Source records:
[Start of Attachment]

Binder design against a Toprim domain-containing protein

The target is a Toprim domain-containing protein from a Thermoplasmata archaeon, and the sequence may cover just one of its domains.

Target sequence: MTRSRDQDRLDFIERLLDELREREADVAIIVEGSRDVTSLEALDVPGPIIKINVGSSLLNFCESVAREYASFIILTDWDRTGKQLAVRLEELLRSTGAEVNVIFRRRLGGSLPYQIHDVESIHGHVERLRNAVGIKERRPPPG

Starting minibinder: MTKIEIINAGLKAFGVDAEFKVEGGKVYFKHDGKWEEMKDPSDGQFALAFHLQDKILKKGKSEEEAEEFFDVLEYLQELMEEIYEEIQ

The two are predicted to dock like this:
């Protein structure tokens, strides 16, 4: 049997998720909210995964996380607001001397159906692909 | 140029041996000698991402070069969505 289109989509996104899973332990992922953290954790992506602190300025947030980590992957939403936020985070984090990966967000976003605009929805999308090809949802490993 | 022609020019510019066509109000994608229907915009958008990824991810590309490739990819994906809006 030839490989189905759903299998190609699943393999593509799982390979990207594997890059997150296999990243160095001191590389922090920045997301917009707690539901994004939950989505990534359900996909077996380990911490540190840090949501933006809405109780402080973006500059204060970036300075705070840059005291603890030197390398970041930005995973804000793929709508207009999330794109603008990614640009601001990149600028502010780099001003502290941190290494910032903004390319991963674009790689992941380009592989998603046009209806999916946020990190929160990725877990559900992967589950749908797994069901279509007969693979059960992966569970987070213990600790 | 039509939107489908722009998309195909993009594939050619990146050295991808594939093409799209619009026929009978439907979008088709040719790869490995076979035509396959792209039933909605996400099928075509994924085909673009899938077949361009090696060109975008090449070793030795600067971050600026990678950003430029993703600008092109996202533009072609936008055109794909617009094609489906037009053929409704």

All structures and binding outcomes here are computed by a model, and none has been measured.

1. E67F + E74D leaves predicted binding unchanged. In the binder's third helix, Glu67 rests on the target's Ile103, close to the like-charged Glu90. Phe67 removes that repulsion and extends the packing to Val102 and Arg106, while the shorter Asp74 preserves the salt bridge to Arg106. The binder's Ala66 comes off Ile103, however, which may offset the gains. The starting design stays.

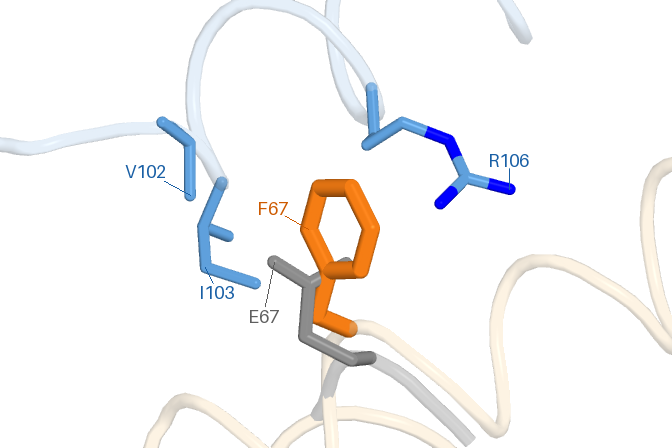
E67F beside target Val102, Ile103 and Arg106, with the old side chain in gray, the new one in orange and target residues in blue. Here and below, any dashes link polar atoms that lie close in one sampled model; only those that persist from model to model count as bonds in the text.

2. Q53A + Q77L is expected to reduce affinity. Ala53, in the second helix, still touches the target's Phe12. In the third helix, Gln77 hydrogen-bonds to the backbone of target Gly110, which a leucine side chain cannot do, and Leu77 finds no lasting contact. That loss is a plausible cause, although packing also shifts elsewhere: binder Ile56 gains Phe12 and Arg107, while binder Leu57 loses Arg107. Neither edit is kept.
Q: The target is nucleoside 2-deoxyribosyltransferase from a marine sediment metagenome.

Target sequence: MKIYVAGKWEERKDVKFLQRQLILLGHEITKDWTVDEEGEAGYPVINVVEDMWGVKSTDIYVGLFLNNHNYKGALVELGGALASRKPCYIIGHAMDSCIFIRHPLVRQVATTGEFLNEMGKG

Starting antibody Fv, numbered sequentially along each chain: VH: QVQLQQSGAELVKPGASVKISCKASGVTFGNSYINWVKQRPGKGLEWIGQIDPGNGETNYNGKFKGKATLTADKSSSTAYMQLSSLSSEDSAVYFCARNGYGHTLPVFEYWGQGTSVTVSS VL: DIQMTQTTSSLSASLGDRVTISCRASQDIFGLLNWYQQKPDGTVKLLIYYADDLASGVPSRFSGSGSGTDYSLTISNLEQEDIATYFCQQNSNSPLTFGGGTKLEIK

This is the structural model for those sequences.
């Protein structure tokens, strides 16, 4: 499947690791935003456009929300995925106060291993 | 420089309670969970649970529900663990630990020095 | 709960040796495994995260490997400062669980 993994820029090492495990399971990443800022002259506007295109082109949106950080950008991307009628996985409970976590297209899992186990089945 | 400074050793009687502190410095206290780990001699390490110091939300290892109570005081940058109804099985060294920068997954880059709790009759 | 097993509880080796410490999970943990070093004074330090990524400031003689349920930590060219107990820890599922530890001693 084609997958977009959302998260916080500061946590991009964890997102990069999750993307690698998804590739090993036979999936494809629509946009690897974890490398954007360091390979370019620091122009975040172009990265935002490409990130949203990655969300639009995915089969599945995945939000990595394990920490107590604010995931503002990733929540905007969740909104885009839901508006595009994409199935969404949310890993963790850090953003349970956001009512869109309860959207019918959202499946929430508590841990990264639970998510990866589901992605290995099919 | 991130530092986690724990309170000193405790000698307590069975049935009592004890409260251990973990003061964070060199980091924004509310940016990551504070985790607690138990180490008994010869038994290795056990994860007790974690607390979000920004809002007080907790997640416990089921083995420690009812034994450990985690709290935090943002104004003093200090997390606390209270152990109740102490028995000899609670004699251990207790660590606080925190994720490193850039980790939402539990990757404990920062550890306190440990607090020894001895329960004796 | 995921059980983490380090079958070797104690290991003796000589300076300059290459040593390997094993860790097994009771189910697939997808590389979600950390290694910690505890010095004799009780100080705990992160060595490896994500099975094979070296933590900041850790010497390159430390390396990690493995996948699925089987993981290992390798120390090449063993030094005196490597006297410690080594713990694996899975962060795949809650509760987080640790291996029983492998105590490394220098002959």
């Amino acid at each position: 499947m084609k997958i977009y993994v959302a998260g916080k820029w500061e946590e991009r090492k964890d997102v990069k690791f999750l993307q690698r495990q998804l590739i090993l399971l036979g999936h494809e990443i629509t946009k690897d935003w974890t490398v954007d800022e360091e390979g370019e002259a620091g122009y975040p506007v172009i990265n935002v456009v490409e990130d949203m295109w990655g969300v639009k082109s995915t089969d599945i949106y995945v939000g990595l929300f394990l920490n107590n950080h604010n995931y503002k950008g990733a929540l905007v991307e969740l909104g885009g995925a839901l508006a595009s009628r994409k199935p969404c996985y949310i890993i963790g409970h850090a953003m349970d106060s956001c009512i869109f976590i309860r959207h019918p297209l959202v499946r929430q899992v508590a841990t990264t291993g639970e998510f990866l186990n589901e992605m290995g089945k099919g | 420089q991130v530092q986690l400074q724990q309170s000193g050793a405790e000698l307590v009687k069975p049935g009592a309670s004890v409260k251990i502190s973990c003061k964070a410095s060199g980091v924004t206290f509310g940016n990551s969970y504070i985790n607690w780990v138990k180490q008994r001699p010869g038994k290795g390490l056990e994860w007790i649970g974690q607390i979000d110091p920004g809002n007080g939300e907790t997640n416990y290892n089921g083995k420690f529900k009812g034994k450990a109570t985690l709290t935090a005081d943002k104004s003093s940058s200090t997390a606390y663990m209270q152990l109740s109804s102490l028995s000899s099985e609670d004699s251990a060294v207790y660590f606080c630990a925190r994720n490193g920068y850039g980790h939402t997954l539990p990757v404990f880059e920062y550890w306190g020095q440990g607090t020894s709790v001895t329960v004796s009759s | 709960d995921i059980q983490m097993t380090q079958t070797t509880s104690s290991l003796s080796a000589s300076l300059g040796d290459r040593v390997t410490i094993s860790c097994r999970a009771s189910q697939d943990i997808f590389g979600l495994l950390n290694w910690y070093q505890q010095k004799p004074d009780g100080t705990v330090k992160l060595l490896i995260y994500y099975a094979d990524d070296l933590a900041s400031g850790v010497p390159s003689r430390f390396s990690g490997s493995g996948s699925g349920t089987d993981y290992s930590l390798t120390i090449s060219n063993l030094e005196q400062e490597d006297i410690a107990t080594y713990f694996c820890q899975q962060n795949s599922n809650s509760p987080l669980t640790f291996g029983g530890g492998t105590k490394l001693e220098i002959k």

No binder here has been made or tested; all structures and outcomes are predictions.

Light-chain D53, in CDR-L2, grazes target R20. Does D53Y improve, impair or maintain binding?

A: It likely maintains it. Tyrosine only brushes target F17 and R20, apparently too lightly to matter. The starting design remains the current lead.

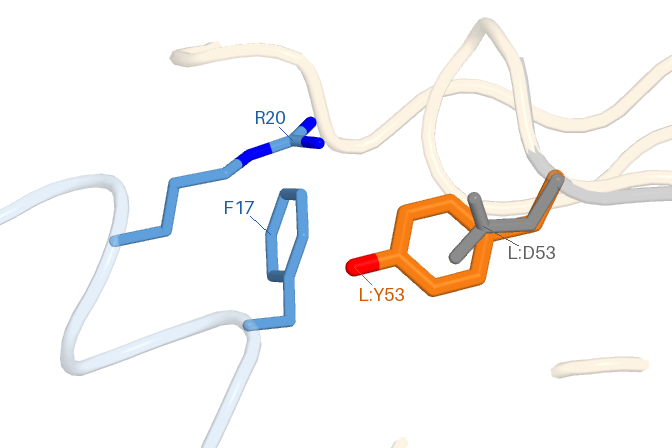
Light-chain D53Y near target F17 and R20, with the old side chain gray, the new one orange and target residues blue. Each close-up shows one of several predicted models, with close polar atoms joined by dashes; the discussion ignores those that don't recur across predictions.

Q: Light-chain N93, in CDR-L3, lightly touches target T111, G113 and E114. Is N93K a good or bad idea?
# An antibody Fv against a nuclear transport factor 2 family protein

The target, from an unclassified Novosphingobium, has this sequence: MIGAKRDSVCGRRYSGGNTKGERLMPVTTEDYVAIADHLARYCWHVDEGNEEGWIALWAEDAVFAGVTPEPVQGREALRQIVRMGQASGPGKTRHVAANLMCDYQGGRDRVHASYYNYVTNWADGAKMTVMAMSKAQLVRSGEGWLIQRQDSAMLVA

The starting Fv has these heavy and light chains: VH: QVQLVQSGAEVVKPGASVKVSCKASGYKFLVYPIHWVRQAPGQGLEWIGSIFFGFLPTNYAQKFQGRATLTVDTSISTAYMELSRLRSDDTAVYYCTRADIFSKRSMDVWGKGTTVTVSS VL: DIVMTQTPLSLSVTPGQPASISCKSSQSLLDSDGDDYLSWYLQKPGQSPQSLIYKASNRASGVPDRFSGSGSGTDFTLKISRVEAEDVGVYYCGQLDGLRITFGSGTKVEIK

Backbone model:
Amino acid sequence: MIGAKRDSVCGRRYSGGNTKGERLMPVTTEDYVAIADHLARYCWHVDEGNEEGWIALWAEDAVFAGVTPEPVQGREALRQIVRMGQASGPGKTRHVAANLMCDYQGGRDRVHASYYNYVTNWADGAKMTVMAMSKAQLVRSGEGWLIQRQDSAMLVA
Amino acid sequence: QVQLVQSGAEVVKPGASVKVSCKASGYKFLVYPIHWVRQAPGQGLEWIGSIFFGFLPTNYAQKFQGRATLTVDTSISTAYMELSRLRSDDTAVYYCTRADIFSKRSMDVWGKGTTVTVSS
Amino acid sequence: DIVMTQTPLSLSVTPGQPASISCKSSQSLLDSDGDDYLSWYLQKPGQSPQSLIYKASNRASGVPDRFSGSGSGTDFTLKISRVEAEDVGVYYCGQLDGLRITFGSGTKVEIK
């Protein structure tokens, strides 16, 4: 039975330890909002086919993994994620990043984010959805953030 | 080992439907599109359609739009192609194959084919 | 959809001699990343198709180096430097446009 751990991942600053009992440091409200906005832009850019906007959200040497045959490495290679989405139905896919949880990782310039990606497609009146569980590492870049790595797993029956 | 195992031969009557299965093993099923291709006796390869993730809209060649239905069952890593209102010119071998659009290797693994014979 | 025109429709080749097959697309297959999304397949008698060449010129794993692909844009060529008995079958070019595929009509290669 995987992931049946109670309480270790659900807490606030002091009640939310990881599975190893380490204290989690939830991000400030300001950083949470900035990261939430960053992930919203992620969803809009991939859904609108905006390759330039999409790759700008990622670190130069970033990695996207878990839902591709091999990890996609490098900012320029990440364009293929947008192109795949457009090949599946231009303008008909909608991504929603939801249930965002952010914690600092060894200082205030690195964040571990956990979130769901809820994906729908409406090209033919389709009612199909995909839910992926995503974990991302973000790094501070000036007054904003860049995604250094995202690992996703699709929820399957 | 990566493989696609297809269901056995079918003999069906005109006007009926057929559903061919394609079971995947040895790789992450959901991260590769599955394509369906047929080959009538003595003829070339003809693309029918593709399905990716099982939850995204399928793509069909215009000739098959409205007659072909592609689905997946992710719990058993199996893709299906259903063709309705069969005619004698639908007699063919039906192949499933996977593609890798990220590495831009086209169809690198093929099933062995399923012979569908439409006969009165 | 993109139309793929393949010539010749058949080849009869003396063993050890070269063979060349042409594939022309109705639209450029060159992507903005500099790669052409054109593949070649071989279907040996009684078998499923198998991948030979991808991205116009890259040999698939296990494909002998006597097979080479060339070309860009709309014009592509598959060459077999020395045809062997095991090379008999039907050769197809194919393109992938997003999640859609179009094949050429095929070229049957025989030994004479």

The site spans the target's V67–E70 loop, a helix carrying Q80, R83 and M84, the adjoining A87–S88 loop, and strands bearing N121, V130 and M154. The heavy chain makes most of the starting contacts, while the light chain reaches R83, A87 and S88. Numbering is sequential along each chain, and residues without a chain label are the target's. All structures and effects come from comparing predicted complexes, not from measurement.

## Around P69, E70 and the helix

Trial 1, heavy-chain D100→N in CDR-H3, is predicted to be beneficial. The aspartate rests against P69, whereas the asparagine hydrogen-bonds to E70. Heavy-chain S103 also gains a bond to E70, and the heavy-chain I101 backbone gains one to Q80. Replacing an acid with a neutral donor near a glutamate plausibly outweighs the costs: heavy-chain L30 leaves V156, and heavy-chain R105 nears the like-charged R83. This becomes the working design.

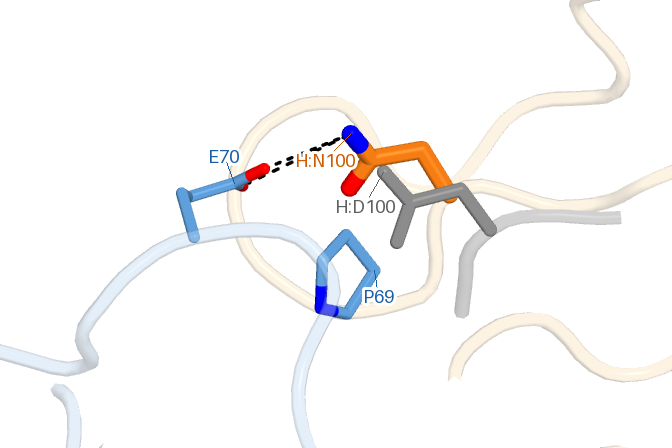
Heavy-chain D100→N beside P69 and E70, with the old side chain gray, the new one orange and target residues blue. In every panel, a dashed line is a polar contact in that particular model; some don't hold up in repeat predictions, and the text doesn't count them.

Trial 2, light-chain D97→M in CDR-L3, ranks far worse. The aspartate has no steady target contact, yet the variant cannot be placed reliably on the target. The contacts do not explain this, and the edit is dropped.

[End of Attachment]

[TASK DESCRIPTION]
Only the lines from the beginning of the data above through the line containing "The two are" should be repeated, exactly as they appear.

[EXPECTED OUTPUT]
Binder design against a Toprim domain-containing protein

The target is a Toprim domain-containing protein from a Thermoplasmata archaeon, and the sequence may cover just one of its domains.

Target sequence: MTRSRDQDRLDFIERLLDELREREADVAIIVEGSRDVTSLEALDVPGPIIKINVGSSLLNFCESVAREYASFIILTDWDRTGKQLAVRLEELLRSTGAEVNVIFRRRLGGSLPYQIHDVESIHGHVERLRNAVGIKERRPPPG

Starting minibinder: MTKIEIINAGLKAFGVDAEFKVEGGKVYFKHDGKWEEMKDPSDGQFALAFHLQDKILKKGKSEEEAEEFFDVLEYLQELMEEIYEEIQ

The two are predicted to dock like this:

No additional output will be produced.